** Information follows **

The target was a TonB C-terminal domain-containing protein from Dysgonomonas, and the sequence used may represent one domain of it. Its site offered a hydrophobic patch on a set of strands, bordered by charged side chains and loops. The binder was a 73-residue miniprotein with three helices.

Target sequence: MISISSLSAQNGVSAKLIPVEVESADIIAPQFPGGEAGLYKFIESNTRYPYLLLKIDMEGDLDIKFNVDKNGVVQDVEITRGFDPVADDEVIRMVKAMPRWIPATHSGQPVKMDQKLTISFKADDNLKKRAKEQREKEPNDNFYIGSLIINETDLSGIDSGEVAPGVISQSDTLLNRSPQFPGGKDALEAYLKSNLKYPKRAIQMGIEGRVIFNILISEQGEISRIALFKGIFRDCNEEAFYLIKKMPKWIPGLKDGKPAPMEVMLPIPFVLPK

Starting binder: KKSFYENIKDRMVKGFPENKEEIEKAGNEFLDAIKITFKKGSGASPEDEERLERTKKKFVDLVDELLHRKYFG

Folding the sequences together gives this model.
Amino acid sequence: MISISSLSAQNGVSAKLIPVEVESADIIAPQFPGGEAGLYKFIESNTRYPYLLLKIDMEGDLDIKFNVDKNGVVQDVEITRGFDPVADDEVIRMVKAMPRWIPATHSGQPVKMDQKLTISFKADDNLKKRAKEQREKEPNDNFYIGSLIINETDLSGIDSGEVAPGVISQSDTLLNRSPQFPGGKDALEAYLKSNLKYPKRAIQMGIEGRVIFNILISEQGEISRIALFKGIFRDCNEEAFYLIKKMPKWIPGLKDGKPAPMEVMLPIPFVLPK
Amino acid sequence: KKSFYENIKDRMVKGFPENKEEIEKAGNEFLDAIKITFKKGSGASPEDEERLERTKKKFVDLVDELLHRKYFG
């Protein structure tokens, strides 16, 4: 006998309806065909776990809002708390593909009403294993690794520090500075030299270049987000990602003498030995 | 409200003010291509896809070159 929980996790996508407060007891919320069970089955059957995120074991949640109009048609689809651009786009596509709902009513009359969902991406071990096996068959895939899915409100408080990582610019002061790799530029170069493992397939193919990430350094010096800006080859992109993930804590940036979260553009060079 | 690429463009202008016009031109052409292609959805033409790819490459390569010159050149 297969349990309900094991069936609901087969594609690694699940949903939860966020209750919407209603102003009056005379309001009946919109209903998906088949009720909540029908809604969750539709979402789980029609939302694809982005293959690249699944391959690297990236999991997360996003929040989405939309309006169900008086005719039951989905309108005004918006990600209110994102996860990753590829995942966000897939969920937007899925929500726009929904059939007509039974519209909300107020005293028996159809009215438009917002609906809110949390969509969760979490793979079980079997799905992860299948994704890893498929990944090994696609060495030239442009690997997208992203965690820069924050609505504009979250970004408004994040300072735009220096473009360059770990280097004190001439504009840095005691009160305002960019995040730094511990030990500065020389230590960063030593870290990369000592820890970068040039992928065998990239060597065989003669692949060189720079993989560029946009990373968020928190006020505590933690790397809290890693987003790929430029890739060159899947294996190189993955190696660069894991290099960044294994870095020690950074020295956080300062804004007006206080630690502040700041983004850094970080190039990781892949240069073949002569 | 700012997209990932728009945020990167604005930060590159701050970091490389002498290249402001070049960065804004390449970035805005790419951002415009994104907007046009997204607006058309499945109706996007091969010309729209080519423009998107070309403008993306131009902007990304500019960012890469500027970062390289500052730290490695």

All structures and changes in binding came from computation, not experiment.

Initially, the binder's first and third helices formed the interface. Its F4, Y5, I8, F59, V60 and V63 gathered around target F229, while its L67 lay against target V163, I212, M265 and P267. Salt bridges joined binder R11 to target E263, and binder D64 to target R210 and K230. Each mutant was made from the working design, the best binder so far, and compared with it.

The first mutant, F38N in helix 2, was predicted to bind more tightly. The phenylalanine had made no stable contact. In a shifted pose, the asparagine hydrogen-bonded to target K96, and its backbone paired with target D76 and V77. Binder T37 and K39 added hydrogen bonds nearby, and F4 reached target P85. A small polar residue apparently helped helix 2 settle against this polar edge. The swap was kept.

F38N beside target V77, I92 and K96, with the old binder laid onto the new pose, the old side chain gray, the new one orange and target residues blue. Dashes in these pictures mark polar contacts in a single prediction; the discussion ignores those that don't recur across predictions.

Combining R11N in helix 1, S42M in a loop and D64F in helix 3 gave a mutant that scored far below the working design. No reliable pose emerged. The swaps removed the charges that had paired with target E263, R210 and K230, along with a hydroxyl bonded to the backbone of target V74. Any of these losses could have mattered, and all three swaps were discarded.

** End of Information **

• What is needed
The line containing "F38N beside target" marks the start. Reproduce it and all lines after it through the end of the listing, exactly and alone.

• Output
F38N beside target V77, I92 and K96, with the old binder laid onto the new pose, the old side chain gray, the new one orange and target residues blue. Dashes in these pictures mark polar contacts in a single prediction; the discussion ignores those that don't recur across predictions.

Combining R11N in helix 1, S42M in a loop and D64F in helix 3 gave a mutant that scored far below the working design. No reliable pose emerged. The swaps removed the charges that had paired with target E263, R210 and K230, along with a hydroxyl bonded to the backbone of target V74. Any of these losses could have mattered, and all three swaps were discarded.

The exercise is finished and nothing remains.